▸ Excerpted records:

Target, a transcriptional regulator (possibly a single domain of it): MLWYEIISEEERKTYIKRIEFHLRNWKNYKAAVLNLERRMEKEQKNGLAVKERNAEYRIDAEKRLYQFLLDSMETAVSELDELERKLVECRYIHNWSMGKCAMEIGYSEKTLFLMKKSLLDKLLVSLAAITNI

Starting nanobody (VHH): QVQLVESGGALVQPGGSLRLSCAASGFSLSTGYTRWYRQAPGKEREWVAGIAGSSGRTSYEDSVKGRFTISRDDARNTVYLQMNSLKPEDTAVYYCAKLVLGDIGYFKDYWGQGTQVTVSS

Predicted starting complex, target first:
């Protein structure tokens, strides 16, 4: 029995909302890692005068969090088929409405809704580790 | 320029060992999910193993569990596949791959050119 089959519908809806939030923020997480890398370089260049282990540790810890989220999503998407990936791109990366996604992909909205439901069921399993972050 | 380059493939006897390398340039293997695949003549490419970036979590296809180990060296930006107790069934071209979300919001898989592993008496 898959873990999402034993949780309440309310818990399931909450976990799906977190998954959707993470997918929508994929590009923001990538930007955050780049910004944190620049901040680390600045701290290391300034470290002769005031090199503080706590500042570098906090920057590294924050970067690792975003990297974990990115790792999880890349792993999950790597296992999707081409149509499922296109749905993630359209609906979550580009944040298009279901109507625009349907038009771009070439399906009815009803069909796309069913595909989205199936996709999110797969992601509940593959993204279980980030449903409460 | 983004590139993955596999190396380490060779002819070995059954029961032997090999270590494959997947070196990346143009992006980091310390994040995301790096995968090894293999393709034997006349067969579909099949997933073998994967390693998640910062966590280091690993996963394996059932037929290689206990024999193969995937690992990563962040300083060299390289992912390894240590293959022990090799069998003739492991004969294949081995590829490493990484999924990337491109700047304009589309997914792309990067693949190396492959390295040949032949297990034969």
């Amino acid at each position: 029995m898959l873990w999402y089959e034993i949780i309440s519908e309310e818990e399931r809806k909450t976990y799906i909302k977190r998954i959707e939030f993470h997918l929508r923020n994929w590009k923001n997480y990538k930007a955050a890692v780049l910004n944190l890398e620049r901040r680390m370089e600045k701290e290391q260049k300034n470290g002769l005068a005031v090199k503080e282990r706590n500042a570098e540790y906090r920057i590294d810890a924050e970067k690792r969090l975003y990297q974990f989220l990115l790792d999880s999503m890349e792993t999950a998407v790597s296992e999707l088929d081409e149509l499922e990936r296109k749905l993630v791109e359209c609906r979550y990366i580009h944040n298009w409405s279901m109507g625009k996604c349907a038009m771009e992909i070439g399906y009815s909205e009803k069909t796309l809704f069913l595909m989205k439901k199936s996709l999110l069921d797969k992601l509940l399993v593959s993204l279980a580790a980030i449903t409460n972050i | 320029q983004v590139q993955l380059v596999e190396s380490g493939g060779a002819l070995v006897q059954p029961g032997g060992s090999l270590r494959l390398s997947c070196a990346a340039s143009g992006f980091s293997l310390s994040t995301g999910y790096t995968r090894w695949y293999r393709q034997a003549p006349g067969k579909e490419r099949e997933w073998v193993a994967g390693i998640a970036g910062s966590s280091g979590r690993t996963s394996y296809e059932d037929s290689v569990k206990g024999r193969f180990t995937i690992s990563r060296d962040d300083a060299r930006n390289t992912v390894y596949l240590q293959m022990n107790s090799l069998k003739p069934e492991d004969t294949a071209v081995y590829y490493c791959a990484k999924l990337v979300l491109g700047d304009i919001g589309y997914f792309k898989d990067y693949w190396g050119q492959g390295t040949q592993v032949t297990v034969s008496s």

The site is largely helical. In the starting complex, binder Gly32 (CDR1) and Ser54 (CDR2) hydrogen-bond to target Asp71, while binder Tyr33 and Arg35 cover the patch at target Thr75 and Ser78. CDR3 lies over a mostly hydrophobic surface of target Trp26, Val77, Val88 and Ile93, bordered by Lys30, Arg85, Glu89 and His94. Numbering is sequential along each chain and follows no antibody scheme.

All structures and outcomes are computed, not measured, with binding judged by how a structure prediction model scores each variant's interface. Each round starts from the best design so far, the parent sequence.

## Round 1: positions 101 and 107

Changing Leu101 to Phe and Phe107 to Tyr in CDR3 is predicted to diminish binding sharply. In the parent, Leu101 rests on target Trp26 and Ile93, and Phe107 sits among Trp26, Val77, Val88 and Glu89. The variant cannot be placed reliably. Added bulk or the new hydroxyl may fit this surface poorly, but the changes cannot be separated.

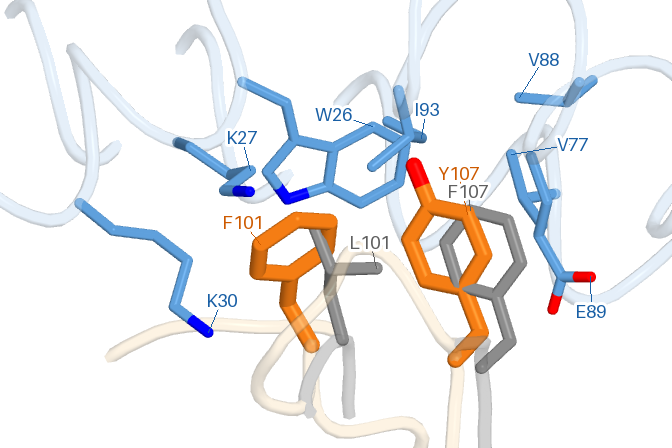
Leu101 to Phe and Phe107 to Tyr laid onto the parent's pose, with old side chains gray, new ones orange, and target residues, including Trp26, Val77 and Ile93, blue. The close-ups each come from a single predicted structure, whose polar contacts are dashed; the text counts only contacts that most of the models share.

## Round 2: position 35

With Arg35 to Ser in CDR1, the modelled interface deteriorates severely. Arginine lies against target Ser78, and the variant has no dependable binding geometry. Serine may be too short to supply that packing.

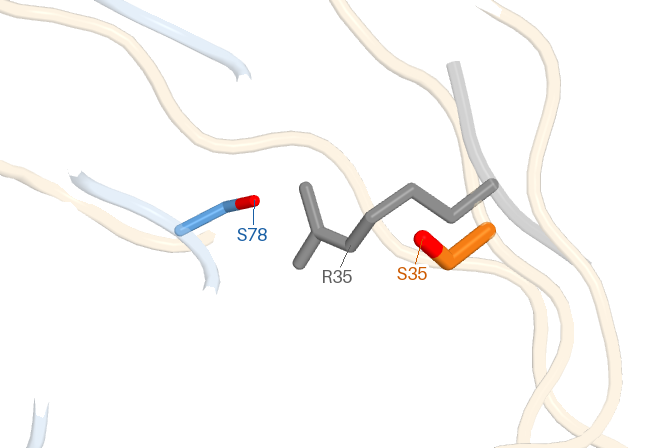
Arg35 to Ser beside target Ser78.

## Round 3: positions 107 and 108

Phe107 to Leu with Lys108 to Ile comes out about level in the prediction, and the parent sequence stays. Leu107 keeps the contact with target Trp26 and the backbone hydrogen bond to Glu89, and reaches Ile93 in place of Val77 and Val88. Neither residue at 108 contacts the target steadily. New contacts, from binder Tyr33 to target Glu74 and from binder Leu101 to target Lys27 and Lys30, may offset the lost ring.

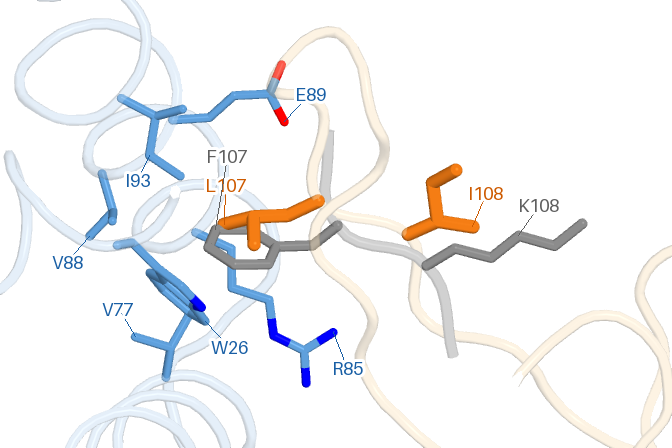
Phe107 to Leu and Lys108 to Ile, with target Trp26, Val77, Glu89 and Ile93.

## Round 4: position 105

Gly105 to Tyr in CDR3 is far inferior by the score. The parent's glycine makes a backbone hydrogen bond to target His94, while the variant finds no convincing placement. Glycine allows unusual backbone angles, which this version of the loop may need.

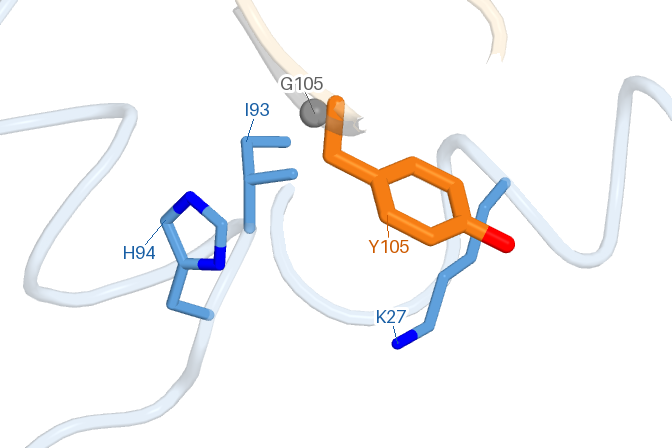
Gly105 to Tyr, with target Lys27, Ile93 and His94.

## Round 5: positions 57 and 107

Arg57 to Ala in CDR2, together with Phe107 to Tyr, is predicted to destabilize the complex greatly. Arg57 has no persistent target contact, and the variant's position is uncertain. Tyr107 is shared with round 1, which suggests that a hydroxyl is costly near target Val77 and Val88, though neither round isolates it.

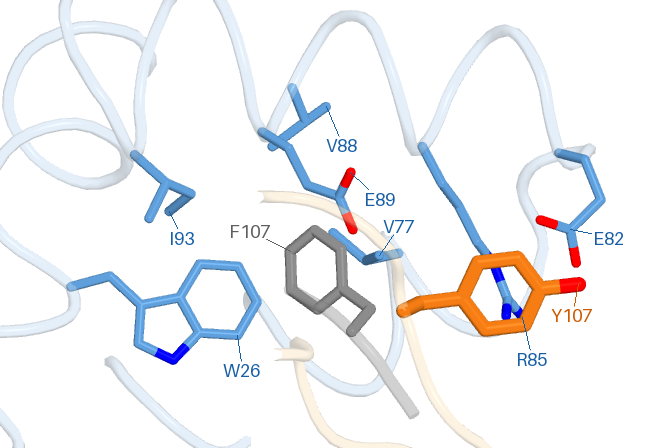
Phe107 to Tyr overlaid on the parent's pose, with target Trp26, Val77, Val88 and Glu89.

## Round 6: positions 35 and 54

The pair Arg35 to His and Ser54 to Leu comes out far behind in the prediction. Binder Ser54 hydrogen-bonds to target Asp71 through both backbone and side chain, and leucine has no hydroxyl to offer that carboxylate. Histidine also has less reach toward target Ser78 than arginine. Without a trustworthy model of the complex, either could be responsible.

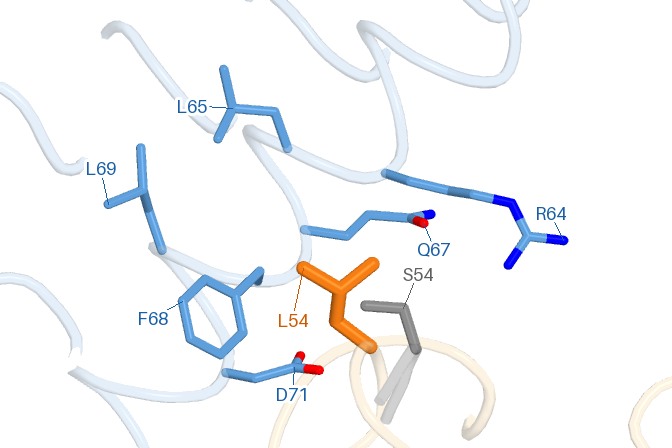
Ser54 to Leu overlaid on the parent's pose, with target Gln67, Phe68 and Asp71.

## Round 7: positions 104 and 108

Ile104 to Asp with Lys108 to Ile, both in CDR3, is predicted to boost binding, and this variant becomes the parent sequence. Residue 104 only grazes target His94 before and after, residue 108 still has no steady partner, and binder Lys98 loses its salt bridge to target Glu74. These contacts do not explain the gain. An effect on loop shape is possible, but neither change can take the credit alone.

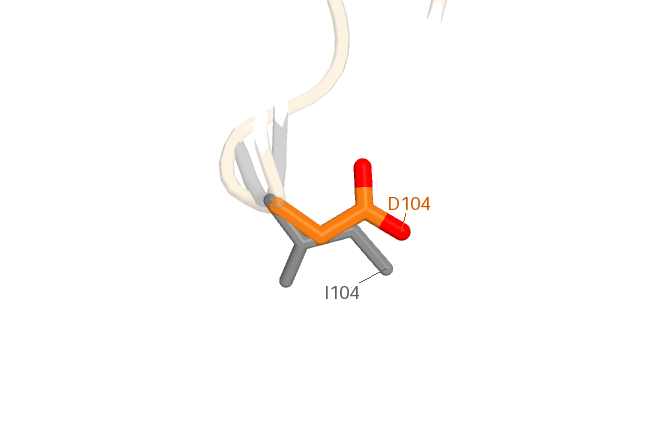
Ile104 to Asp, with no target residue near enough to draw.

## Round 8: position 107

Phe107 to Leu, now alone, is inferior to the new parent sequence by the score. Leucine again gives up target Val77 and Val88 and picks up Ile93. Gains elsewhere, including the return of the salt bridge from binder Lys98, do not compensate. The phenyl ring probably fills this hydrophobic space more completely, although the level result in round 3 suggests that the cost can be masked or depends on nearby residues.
--
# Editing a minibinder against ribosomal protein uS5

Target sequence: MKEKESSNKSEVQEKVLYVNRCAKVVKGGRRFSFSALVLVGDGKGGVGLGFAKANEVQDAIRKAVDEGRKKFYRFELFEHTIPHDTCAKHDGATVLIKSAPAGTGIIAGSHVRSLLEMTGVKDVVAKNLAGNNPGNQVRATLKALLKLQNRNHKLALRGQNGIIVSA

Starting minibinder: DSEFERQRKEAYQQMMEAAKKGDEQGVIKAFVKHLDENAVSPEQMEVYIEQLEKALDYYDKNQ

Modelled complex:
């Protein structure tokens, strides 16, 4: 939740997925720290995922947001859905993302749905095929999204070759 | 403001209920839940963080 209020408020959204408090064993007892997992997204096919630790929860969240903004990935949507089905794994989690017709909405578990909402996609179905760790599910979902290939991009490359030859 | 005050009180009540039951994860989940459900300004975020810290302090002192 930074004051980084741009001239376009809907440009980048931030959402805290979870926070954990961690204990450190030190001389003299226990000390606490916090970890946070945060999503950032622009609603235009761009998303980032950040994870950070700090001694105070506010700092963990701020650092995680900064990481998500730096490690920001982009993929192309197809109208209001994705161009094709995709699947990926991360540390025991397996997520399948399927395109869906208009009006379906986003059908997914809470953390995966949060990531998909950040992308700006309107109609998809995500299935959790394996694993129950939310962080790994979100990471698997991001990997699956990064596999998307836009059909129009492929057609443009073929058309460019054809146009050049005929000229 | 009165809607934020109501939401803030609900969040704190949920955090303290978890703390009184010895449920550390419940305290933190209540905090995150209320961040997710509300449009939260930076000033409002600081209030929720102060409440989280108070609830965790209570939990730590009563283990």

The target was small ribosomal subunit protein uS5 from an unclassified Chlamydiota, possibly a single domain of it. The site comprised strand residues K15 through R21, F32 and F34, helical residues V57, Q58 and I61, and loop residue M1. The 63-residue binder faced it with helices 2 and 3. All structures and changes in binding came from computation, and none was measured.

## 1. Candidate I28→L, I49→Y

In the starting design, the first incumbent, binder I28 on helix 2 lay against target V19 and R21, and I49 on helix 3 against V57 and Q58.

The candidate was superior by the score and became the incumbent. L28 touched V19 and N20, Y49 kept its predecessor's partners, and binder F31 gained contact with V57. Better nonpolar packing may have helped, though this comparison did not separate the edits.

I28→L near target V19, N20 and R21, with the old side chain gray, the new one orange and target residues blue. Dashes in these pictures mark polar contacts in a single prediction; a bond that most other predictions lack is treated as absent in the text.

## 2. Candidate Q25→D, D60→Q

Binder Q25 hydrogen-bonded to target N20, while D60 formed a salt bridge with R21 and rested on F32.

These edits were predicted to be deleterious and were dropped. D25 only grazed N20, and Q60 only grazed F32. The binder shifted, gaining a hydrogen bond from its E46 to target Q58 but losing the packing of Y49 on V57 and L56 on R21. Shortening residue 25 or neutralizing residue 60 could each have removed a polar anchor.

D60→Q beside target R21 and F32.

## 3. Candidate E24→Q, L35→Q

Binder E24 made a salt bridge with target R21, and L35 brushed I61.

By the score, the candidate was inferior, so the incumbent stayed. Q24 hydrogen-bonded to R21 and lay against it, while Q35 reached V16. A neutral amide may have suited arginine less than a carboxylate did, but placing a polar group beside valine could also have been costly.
--
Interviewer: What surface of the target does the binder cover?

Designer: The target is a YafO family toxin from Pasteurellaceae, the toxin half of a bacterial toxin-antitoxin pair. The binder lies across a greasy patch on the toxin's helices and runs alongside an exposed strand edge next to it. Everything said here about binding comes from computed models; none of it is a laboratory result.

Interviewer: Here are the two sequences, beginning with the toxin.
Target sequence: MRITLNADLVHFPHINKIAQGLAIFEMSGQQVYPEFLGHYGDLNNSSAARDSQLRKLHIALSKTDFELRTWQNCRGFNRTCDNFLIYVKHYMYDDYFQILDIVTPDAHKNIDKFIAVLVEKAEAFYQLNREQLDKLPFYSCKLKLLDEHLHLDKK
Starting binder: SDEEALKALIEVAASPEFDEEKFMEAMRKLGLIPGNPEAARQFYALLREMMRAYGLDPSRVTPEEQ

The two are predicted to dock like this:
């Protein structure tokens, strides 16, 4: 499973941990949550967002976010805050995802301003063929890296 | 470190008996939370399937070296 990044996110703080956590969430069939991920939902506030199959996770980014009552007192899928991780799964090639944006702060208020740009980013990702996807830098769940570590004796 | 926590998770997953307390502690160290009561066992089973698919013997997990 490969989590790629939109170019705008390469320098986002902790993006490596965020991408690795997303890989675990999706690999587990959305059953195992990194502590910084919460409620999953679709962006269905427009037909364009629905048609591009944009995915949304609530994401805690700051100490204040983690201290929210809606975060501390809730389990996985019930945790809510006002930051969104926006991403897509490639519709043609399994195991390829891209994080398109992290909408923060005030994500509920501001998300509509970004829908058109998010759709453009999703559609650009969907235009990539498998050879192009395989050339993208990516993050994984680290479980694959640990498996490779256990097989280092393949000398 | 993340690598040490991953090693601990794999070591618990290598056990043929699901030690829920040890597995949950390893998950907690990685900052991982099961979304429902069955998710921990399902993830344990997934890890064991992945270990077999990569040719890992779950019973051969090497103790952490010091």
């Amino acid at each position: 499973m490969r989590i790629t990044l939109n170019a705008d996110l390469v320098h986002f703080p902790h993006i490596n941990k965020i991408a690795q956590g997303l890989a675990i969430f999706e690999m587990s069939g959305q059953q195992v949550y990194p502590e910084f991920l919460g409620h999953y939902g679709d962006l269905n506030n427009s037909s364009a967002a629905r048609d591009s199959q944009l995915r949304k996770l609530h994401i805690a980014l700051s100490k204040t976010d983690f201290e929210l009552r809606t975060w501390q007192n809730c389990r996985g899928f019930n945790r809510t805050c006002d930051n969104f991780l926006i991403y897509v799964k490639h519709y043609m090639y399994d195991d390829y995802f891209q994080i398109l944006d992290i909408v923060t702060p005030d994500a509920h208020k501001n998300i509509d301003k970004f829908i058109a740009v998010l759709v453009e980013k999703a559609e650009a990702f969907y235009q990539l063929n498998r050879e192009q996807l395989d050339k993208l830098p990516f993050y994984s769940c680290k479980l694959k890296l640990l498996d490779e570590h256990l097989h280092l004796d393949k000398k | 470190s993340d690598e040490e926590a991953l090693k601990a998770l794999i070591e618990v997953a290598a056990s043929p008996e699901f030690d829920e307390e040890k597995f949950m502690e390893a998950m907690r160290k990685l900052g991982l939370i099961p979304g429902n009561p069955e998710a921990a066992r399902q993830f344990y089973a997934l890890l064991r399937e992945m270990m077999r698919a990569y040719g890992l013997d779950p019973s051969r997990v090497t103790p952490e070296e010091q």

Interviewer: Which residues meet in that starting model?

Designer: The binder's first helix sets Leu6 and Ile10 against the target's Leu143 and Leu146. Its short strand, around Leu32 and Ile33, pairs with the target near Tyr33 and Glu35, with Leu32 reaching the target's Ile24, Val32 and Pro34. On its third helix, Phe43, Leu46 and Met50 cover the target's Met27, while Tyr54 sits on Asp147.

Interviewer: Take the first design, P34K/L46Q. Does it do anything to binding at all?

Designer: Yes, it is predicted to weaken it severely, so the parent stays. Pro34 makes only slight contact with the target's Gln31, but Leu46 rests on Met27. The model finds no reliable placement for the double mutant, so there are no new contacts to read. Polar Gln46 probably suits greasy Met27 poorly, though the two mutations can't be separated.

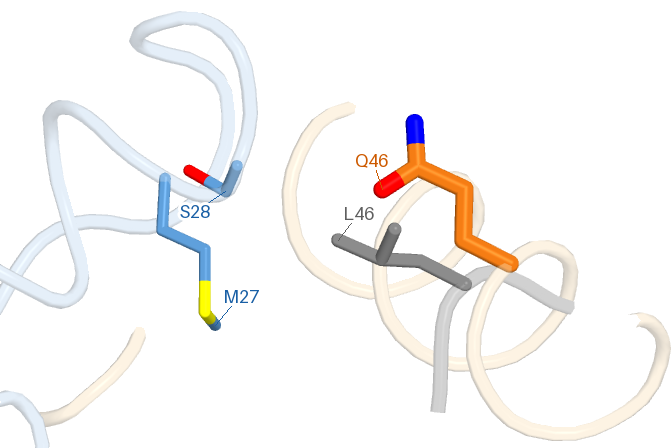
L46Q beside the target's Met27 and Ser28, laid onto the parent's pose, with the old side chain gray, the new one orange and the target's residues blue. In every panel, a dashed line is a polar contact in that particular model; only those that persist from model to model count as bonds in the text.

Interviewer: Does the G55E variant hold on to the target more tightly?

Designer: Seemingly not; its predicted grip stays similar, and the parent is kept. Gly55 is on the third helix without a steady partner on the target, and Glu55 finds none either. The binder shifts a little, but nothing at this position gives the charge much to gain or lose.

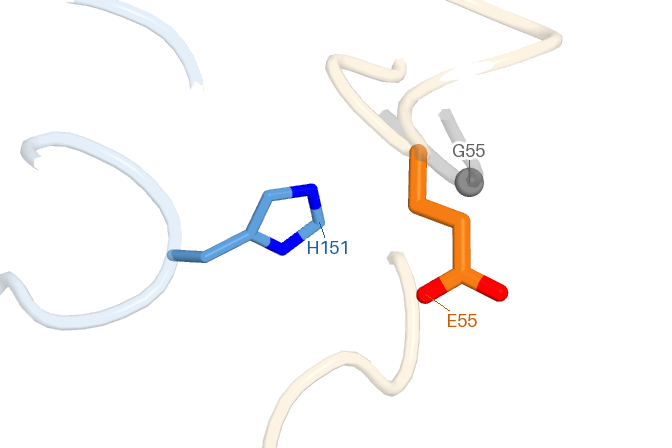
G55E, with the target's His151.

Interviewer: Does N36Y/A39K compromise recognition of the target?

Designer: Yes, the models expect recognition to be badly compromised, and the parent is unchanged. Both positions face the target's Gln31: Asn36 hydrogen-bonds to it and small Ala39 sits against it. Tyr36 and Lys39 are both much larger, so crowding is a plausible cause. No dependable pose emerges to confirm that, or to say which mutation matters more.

▸ Work instructions: Within the preceding material, tally each line that holds the word "onto". Write down only the total.

▸ Response for this exercise: 2